Proving an extension is simple

[PsychonautQQ]

Homework Statement

Let c be a primitive 3rd root of unity in the complex numbers and b be the real root of x^4-2=0. If a = c*b, show that Q(b,c) = Q(a)

Homework Equations

The Attempt at a Solution

So [Q(a):Q(c)]=3 and [Q(a):Q(b)]=4, and c and b contain no 'overlapping material', so [Q(a):Q)=12.

The usual way I prove things are a simple extension is by starting off by taking (a+b)^2 all the way up to (a+b)^n-1 where n i the deg(a)*deb(b) and then playing around with these expressions trying to come up with a way to get either a or b by itself as to show that a and b are elements of Q(a+b).

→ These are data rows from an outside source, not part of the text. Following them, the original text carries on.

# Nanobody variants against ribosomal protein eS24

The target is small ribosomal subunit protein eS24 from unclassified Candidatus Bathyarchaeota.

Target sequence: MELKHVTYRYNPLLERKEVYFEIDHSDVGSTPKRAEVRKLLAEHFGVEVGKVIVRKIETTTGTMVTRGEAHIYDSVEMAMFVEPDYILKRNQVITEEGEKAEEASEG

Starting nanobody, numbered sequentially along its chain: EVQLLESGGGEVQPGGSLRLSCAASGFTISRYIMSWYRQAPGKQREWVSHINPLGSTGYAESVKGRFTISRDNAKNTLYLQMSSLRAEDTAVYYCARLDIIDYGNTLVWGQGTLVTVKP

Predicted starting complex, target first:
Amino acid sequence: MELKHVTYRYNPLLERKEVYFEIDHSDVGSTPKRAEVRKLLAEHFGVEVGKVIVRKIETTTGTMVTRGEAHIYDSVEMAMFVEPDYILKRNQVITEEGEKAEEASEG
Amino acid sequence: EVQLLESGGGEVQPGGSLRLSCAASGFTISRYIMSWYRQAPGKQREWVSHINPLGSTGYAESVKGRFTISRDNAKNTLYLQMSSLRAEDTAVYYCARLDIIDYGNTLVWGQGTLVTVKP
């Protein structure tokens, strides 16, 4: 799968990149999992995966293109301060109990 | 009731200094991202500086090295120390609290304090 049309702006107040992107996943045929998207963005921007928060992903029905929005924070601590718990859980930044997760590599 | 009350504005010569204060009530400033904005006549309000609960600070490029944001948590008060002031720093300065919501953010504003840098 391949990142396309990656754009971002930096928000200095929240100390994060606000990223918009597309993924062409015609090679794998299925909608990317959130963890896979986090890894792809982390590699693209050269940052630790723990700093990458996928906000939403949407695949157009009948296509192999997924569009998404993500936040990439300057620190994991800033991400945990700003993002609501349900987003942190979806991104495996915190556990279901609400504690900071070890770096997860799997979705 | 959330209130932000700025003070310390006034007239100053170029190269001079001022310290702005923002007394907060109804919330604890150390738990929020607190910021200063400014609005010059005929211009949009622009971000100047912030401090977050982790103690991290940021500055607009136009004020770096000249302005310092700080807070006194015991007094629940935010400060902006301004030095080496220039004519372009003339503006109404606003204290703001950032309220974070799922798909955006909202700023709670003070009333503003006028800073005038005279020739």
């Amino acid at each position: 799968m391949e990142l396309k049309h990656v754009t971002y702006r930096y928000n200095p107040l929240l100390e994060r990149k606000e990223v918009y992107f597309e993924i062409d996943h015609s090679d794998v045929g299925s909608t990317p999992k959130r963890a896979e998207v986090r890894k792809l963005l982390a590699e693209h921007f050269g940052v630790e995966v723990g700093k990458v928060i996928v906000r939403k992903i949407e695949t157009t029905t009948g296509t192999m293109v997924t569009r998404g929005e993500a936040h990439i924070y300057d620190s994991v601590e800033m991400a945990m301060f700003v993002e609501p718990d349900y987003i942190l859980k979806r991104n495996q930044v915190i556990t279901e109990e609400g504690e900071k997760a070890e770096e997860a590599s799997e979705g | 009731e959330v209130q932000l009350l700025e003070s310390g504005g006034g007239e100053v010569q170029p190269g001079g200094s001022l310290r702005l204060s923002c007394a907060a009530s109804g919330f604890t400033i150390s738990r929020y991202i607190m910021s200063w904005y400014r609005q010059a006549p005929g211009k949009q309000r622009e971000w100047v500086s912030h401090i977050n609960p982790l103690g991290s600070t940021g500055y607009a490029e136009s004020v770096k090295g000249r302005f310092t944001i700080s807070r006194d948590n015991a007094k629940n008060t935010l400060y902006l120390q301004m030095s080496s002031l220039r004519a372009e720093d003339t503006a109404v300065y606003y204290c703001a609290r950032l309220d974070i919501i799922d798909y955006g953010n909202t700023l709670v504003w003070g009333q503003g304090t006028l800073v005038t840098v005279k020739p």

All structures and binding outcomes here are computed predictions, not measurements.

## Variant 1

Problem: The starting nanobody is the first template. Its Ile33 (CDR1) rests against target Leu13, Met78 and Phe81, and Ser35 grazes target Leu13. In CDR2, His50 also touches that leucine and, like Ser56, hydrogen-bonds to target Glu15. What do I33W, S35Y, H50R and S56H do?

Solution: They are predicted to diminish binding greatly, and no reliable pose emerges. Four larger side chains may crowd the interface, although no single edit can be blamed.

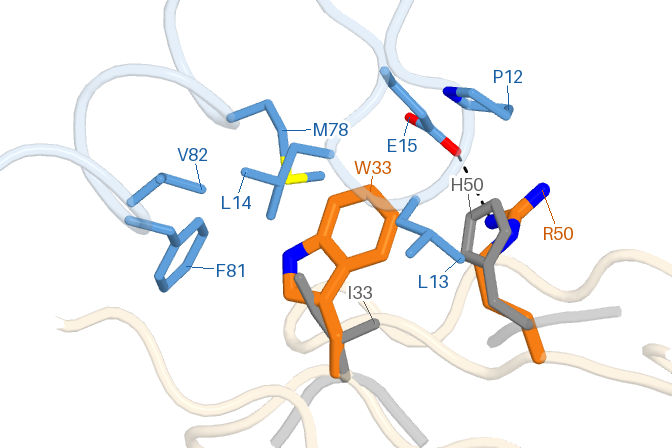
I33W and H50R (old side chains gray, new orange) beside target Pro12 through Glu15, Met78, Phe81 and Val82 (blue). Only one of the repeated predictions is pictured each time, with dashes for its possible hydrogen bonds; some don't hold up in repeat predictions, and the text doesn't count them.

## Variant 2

Since the degree here is 12, things could get quite messy if I use that method. Is there another way to look at this?

 

[fresh_42]

Homework Statement

Let c be a primitive 3rd root of unity in the complex numbers and b be the real root of x^4-2=0. If a = c*b, show that Q(b,c) = Q(a)

Homework Equations

The Attempt at a Solution

So [Q(a):Q(c)]=3 and [Q(a):Q(b)]=4, and c and b contain no 'overlapping material', so [Q(a):Q)=12.

The usual way I prove things are a simple extension is by starting off by taking (a+b)^2 all the way up to (a+b)^n-1 where n i the deg(a)*deb(b) and then playing around with these expressions trying to come up with a way to get either a or b by itself as to show that a and b are elements of Q(a+b).

Since the degree here is 12, things could get quite messy if I use that method. Is there another way to look at this?

I would not use a statement like "no overlapping material". This actually shouts for an explanation and contains every flaw, if there is one. Furthermore, I think $[ \mathbb{Q}(a) \, : \, \mathbb{Q}(c) ] = 4$ and $[ \mathbb{Q}(a) \, : \, \mathbb{Q}(b) ] = 3$.

Since $\mathbb{Q}(a) = \mathbb{Q}(b \cdot c) \subseteq \mathbb{Q}(b,c)$ it only has to be shown, that $\, b\, , \,c \in \mathbb{Q}(a)$.
A little basic algebra on the powers of $a=b \cdot c$ should do.